┌──
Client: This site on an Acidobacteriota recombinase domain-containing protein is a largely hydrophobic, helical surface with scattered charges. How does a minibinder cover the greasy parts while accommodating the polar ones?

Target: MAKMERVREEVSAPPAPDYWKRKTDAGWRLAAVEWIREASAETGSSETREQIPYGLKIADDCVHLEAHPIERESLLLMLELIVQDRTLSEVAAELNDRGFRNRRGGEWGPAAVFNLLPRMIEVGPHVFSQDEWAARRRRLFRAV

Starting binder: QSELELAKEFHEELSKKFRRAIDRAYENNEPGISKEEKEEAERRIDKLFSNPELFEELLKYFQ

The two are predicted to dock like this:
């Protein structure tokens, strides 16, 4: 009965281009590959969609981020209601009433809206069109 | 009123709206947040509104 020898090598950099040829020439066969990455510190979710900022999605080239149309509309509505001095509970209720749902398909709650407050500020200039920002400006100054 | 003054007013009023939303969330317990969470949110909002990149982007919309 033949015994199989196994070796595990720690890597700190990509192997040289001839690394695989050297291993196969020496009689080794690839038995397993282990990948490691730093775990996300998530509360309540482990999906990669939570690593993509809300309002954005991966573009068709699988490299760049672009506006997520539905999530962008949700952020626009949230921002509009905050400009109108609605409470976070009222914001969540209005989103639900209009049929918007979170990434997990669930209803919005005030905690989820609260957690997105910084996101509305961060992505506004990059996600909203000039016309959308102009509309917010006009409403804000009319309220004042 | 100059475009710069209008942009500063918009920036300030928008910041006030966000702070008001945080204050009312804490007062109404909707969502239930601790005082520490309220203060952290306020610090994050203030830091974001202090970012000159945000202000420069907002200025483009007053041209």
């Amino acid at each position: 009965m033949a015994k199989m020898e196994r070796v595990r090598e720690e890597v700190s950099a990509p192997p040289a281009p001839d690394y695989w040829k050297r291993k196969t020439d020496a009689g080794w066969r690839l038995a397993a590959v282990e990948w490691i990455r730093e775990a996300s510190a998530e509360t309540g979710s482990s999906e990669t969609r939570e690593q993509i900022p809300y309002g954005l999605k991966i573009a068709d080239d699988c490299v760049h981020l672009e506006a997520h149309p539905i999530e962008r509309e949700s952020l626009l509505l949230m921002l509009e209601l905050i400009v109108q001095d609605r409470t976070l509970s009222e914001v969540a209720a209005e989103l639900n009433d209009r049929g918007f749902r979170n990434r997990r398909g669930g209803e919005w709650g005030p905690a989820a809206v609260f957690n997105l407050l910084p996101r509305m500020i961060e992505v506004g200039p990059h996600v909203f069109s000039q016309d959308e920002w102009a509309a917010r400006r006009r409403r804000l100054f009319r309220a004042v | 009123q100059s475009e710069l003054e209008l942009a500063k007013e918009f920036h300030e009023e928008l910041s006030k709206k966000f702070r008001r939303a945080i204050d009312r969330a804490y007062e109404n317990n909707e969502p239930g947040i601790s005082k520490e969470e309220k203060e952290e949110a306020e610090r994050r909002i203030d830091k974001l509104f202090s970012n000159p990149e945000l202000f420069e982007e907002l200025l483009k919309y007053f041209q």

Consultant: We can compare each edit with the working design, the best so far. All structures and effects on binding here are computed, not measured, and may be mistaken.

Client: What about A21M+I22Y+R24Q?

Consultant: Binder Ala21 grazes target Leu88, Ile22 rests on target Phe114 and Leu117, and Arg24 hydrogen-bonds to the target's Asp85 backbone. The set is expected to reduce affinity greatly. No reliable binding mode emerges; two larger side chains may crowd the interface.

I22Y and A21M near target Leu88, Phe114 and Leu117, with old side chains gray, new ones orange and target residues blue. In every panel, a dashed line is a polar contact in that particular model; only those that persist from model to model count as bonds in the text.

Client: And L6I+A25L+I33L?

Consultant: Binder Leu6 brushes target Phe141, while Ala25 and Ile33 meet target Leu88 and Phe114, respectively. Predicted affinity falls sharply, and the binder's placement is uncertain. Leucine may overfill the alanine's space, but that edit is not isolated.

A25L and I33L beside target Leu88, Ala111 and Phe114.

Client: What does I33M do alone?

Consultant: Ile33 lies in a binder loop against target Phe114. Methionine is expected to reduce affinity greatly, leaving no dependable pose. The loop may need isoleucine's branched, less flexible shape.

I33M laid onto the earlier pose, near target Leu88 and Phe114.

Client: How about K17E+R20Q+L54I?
└──
* WHAT IS REQUIRED *
Count every line in the preceding entries where the string "while" appears, then state only the total.

* YOUR RESPONSE *
2